*** Opening of Supplied material ***
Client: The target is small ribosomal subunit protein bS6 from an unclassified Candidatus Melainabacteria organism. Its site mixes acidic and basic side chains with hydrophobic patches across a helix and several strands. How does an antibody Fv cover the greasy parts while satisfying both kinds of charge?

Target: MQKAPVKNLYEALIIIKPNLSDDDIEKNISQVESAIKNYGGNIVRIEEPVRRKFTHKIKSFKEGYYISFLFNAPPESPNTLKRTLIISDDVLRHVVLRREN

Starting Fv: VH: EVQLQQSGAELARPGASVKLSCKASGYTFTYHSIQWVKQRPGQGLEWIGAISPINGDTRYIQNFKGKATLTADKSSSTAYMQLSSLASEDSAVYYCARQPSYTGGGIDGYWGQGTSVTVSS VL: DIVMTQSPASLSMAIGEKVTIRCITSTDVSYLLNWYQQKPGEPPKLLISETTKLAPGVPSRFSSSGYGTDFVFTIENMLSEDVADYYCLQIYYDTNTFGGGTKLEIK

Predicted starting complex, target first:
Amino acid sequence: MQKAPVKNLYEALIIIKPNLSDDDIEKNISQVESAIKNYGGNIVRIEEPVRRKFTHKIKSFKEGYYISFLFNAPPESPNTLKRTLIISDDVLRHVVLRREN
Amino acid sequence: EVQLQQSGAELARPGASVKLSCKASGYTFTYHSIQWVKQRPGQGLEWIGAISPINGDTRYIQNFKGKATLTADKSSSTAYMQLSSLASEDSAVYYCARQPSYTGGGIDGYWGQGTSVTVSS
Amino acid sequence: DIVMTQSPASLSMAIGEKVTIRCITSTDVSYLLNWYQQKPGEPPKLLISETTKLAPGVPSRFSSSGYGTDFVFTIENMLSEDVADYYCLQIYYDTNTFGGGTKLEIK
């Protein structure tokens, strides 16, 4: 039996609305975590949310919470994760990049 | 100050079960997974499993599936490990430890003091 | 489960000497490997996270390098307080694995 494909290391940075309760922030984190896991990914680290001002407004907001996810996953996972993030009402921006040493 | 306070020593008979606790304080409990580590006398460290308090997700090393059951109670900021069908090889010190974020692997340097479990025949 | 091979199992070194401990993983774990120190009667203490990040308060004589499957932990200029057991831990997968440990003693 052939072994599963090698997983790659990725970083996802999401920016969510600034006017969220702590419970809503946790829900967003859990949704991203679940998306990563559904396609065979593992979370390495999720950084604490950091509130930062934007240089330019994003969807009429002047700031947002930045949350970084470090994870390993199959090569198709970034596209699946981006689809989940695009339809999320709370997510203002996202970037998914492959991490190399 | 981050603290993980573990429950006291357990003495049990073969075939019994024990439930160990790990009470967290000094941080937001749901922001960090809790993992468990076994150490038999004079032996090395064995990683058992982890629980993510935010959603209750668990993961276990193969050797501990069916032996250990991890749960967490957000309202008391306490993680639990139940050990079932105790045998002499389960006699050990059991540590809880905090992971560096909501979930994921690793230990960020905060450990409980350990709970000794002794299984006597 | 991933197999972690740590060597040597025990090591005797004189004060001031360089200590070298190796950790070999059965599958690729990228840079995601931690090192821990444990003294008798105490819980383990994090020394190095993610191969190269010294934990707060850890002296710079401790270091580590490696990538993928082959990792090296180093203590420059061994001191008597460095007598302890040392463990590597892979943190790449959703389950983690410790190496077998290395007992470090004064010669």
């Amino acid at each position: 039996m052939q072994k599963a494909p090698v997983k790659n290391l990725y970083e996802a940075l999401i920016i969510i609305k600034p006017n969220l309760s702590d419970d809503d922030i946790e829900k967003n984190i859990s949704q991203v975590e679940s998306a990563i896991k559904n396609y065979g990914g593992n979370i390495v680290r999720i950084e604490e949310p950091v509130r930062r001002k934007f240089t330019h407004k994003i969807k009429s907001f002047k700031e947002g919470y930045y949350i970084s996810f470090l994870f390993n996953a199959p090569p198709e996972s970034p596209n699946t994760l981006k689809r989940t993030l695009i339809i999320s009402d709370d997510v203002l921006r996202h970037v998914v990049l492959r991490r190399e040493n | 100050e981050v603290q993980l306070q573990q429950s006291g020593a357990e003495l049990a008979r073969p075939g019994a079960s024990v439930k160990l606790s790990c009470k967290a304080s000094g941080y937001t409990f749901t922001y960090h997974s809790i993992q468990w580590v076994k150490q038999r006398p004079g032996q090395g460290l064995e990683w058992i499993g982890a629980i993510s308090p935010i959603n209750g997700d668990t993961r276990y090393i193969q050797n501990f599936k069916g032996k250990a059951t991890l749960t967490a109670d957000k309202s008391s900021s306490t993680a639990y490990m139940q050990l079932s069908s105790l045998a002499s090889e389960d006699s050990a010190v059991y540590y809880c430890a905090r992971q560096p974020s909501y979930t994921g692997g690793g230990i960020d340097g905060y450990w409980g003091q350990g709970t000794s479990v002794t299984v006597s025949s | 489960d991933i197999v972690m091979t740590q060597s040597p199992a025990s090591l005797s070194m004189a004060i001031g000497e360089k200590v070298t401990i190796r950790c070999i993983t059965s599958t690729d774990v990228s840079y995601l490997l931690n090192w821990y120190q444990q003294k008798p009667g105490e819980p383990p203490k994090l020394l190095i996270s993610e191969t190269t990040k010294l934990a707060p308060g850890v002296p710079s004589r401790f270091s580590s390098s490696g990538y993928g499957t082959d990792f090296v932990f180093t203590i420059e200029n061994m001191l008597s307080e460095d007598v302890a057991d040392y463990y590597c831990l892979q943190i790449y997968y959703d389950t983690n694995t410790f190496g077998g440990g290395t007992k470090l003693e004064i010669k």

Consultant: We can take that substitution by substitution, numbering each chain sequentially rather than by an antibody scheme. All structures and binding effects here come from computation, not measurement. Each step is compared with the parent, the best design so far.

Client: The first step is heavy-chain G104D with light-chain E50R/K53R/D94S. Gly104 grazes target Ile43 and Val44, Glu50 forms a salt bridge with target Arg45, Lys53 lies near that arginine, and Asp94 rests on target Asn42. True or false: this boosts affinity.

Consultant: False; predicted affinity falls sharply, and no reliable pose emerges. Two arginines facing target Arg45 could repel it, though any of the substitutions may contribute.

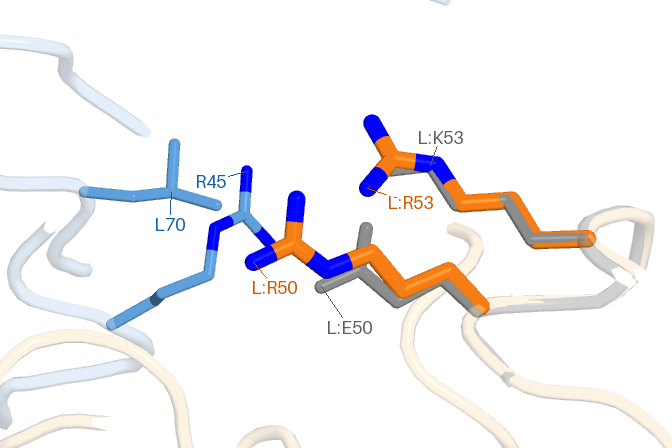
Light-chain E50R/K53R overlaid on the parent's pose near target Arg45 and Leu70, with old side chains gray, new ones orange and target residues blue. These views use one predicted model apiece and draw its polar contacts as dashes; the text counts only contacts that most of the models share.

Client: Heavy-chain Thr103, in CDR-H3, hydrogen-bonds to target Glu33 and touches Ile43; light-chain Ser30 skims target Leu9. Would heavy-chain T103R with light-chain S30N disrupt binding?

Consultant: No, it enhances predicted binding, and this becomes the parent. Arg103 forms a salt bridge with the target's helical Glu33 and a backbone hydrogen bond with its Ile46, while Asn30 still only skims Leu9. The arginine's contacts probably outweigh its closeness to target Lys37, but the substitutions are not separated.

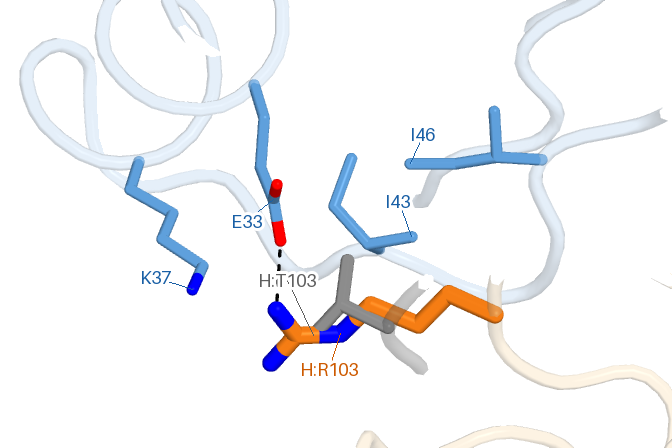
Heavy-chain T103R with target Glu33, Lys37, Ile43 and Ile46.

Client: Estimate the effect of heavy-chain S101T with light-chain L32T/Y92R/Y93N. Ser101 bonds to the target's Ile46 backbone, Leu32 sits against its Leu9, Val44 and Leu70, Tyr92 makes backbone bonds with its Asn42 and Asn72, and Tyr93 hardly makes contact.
*** Close of Supplied material ***
- Your instructions:
From the listing above, give the number of lines in which the word "salt" occurs, and nothing else.

- Output below:
2